Spot each line in the records below where the word "salt" occurs, then copy it.

- Items listed in a dataset

#####

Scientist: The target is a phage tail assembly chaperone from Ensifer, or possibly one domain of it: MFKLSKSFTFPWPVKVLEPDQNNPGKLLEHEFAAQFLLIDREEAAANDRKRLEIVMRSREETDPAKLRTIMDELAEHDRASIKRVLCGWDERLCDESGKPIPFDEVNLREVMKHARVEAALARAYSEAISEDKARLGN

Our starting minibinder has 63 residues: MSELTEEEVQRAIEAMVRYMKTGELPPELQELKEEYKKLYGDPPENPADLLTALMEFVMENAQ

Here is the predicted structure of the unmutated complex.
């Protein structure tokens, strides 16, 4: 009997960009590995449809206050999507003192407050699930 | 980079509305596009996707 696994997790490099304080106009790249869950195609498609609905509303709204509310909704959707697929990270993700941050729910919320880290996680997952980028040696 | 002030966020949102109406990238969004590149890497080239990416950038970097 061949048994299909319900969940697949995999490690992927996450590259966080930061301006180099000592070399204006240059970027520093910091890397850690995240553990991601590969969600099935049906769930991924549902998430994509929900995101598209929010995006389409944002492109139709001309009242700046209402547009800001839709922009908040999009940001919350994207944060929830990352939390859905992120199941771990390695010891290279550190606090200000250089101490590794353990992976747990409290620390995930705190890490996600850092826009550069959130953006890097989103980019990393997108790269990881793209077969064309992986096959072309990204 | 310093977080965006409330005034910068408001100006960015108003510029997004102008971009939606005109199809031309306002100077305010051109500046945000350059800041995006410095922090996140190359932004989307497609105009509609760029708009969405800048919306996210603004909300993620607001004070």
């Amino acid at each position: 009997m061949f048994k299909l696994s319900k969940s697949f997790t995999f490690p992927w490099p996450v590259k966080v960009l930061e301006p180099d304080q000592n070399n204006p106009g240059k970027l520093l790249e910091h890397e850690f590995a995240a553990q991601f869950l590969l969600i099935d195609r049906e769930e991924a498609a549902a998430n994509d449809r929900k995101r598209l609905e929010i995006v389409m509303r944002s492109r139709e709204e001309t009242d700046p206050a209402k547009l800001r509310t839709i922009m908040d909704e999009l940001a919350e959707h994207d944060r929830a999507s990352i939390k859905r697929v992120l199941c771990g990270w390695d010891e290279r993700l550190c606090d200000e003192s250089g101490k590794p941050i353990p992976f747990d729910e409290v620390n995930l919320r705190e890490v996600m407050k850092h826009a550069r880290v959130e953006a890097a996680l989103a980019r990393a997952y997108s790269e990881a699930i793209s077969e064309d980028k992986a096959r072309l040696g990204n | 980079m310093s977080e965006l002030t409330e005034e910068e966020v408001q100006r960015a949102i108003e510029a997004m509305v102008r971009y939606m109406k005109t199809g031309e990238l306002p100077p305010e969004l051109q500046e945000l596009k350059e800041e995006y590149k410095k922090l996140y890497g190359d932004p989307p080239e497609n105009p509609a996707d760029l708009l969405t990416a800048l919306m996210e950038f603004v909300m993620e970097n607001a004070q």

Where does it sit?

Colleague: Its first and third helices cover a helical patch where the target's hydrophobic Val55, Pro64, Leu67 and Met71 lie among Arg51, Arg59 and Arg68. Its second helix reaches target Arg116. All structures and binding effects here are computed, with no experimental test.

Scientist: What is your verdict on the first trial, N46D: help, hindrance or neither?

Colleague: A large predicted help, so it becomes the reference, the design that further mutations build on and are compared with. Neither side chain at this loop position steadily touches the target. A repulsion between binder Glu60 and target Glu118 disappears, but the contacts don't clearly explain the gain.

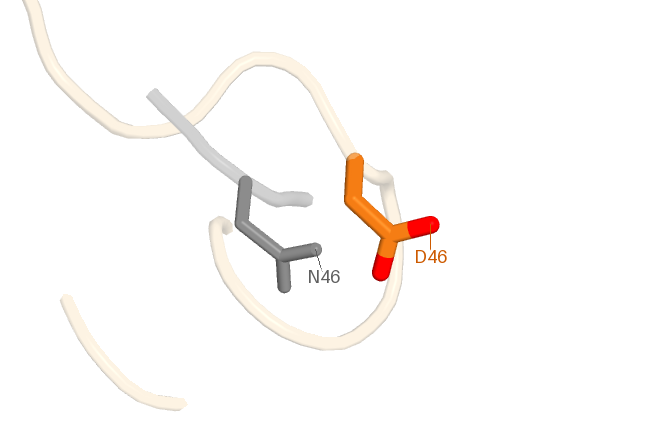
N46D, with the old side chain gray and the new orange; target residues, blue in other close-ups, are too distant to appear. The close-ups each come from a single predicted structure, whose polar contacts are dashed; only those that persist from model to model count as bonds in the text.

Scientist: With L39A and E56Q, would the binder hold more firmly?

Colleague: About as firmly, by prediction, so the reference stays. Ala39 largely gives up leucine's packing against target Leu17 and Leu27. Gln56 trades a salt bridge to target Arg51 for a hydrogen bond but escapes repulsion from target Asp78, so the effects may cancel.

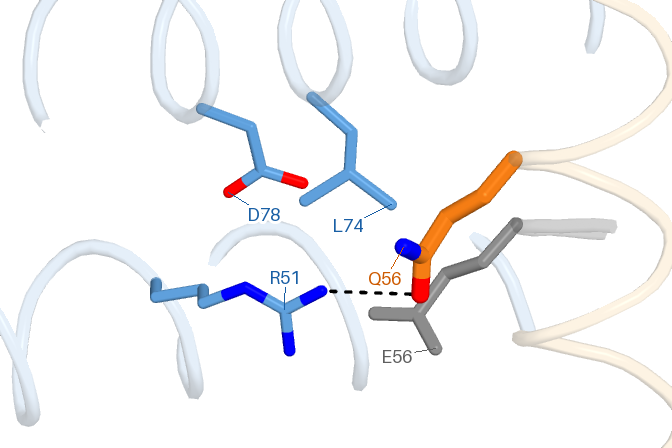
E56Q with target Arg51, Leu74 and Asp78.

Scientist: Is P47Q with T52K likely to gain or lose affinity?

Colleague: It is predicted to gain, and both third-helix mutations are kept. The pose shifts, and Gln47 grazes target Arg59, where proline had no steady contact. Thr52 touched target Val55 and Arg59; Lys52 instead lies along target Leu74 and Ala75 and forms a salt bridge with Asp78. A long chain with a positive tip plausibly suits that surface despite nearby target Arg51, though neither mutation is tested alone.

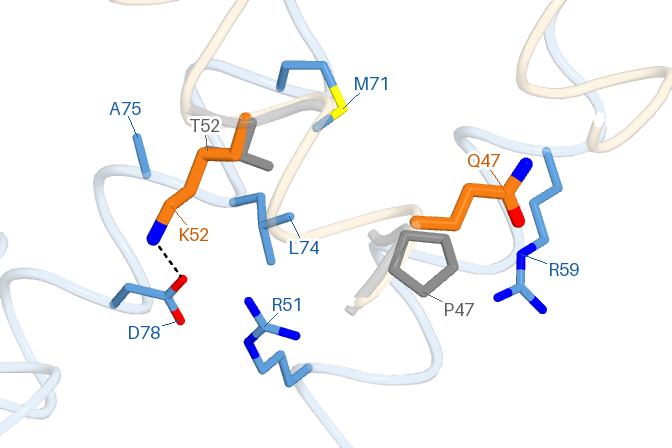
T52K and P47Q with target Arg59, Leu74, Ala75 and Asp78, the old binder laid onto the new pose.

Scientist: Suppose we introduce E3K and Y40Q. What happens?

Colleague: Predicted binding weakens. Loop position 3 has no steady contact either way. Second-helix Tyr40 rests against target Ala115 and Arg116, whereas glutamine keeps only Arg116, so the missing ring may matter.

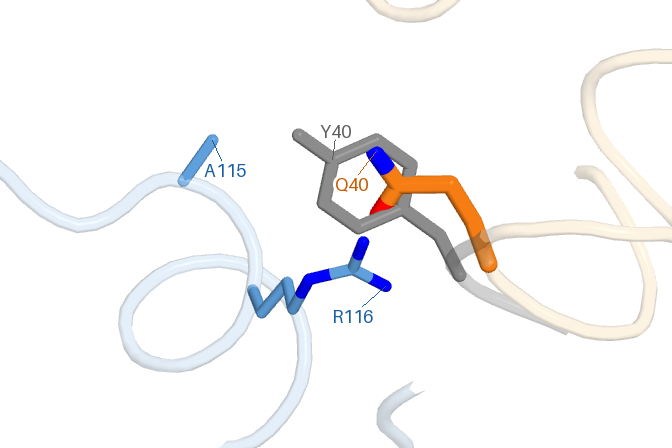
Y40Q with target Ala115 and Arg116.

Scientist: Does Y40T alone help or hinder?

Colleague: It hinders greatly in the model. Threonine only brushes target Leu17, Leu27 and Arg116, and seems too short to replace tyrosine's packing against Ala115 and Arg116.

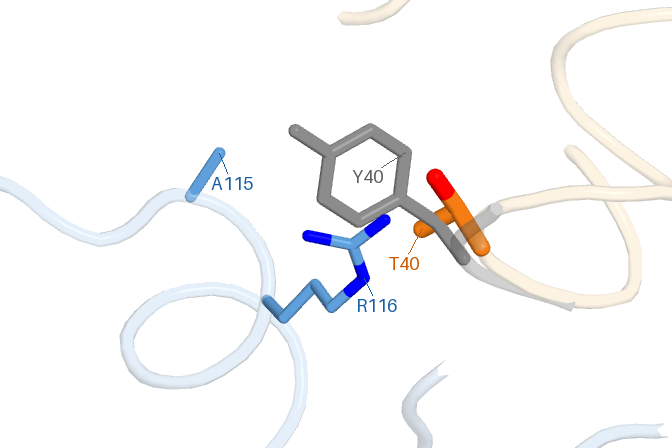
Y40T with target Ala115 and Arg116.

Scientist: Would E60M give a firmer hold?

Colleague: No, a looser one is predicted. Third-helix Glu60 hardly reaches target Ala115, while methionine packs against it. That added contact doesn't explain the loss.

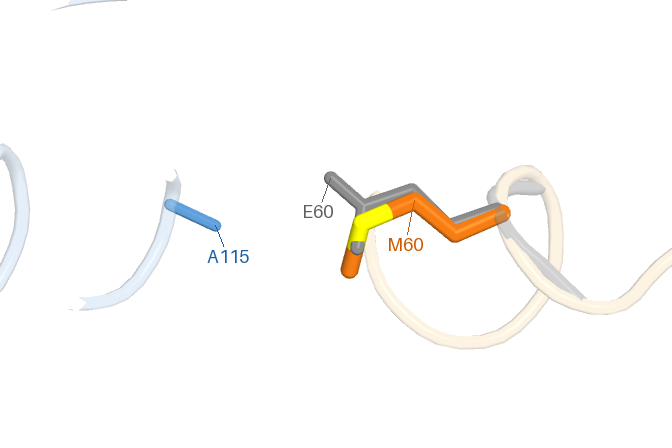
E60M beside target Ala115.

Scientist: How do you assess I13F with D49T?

#####

- Response to this exercise
Colleague: About as firmly, by prediction, so the reference stays. Ala39 largely gives up leucine's packing against target Leu17 and Leu27. Gln56 trades a salt bridge to target Arg51 for a hydrogen bond but escapes repulsion from target Asp78, so the effects may cancel.
Colleague: It is predicted to gain, and both third-helix mutations are kept. The pose shifts, and Gln47 grazes target Arg59, where proline had no steady contact. Thr52 touched target Val55 and Arg59; Lys52 instead lies along target Leu74 and Ala75 and forms a salt bridge with Asp78. A long chain with a positive tip plausibly suits that surface despite nearby target Arg51, though neither mutation is tested alone.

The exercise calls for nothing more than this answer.